Cardiovascular system: sinus bradycardia, cardial conduction impair, cardial cross block, hypotensia, collapse.

Digestive system: nausea, vomit.

Аллергические реакции: eruption, itch, generalized exfoliative dermatitis, anaphylactic shock.

Прочие: fever, cold or anemia of extremities, malignant hyperthermia, immune system depression.


Hypersensitivity, marked hypotenisa, epileptiform fit in case of prior administration of lidocaine, heavy heart failure, Wolff-Parkinson-White syndrome, cardiogenic shock, sick sinus syndrome, cardiac block (atrioventricular, intraventricular, sinoatrial), severe hepatic diseases, myasthenia, pregnancy, lactation period (if administered, cancel breast feeding).

Interaction with other drugs

Beta-adrenoceptor antagonists increase eventual bradycardia and hypotensia. Norepinephrine and Beta-adrenoceptor antagonists, reducing hepatic blood flow, reduce lidocaine clearance (higher toxicity), isadrin and glycagon increases lidocaine clearance. Cimetidine increases plasma concentration of lidocaine (displace from protein binding and inhibits liver inactivation). Barbiturates causing induction of microsomal enzymes stimulate lidocaine degradation and reduce its activity. Anticonvulsant agents (hydantoine derivatives) accelerate biotransformation in liver (blood concentration is reduced), under i.v.dosing possible increase of cardiac depressive activity of lidocaine. Antiarhythmic agents (amiodaron, verapamil, quinidine, aimalin) potentiate cardiaс depression. Combination with procainamide may cause CNS excitation and hallucinations. Anticoagulants increase the risk of hemorrhage.
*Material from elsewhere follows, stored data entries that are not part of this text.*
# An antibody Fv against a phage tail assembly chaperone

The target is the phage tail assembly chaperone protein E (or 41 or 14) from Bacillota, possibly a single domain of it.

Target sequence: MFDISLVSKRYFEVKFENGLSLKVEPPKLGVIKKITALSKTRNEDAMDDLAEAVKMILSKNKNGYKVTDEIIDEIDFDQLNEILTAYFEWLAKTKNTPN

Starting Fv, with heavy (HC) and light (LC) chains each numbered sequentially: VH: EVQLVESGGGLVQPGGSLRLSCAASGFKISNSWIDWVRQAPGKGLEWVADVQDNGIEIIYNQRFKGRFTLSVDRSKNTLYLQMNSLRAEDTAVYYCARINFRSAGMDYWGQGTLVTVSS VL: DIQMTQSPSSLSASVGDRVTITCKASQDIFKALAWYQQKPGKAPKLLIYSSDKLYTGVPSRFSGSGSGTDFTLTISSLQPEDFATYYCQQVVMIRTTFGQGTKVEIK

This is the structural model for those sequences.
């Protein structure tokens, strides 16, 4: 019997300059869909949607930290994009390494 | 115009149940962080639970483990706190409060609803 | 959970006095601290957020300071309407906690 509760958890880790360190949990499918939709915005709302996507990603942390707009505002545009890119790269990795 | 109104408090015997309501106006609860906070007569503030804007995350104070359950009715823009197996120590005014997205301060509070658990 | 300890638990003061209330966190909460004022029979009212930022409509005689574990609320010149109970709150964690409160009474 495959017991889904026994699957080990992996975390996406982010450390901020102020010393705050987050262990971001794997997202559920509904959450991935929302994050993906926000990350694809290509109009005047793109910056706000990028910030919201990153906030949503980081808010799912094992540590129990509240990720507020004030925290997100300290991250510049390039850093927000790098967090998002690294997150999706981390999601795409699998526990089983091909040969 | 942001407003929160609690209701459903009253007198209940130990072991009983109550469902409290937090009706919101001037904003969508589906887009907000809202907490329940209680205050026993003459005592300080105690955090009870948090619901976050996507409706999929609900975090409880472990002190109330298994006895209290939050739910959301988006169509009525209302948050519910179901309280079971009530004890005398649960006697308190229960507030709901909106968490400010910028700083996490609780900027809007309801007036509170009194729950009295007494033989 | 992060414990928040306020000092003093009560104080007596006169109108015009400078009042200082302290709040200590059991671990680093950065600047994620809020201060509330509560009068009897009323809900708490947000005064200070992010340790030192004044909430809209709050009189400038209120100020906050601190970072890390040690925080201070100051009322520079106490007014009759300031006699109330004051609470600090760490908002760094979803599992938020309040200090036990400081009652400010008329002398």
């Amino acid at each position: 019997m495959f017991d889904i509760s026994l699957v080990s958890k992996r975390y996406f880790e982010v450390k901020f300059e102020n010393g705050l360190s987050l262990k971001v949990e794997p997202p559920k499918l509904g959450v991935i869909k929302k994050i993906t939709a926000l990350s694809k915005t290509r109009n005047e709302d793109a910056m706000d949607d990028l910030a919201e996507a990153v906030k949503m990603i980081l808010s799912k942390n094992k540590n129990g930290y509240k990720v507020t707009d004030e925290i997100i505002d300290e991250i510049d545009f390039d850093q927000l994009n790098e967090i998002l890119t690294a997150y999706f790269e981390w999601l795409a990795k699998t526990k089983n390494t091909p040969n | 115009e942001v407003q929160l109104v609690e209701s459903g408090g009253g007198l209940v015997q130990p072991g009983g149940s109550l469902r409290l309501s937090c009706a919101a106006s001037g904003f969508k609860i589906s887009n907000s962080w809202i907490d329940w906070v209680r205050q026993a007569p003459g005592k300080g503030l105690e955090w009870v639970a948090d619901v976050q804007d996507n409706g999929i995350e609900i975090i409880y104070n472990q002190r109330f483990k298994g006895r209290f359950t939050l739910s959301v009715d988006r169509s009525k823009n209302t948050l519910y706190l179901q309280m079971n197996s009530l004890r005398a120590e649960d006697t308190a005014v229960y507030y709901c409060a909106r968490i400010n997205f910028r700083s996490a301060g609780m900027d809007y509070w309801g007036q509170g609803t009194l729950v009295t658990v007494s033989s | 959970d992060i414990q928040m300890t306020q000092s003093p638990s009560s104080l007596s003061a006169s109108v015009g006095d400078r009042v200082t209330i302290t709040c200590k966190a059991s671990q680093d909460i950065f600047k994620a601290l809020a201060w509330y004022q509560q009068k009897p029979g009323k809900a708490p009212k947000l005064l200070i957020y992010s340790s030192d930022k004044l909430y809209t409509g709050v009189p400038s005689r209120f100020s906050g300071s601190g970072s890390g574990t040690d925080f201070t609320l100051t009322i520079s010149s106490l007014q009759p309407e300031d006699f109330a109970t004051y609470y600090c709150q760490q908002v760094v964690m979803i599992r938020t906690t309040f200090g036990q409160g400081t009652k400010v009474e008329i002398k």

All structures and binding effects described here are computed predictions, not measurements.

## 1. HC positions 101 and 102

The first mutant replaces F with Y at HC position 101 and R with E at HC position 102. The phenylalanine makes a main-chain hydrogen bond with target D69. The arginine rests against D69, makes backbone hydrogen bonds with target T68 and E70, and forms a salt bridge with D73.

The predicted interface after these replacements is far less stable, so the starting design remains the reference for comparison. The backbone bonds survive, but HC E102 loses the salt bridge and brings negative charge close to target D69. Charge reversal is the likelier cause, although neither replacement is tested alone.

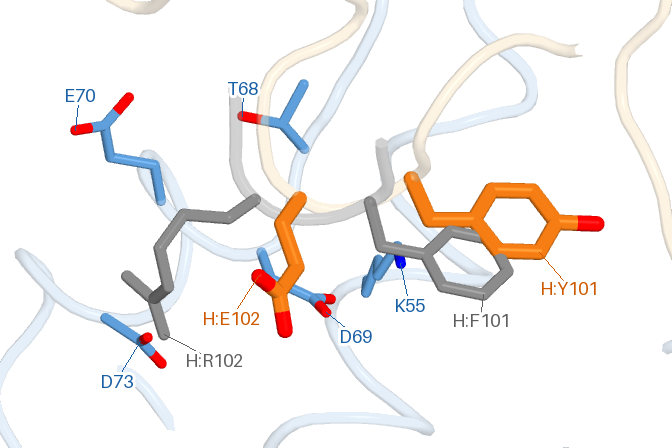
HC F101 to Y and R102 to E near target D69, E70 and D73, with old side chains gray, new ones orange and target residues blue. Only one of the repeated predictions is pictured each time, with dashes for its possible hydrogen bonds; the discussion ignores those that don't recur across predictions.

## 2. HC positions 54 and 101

Lidocaine enhances inhibitory action of anaesthetics (hexobarbital, thiopental sodium), hypnotic agents and sedative agents on respiratory center, inhibits cardiotonic action of digitoxine, decreases antimyastenical drug effect, enhances myotelaxation caused by muscle relaxants (possible paralysis of respiratory muscles). In concurrent administration of analgesics evident additive effect, still repisratory depression if increased. Administration with MAO inhibitors increases the risk of hypotensia.

MAO inhibitors, vasoconstrictors (epinephrine, methoxamine, phenylephrine) prolong local anesthetic action.


Symptoms: pscycomotor excitation, vertigo, fatigue, hypotensia, tremor, tonic clonic convulsions, coma, collapse, atrioventricular block, CNS depression, respiratory standstill.

Treatment: at first signs of intoxication cancel the drug, place the patient in horizontal position and start oxigenotherapy. Administer symptomatic therapy: anticonvulsant agents, vasoconstrictors (noradrenaline, mesatone), in bradycardia administer anticholinergic drugs (atropine). If necessary, artificial lung ventilation, reanimation measures. Dialysis is ineffective.


2% injection solution in ampuls 2 ml. 10 ampuls in a box.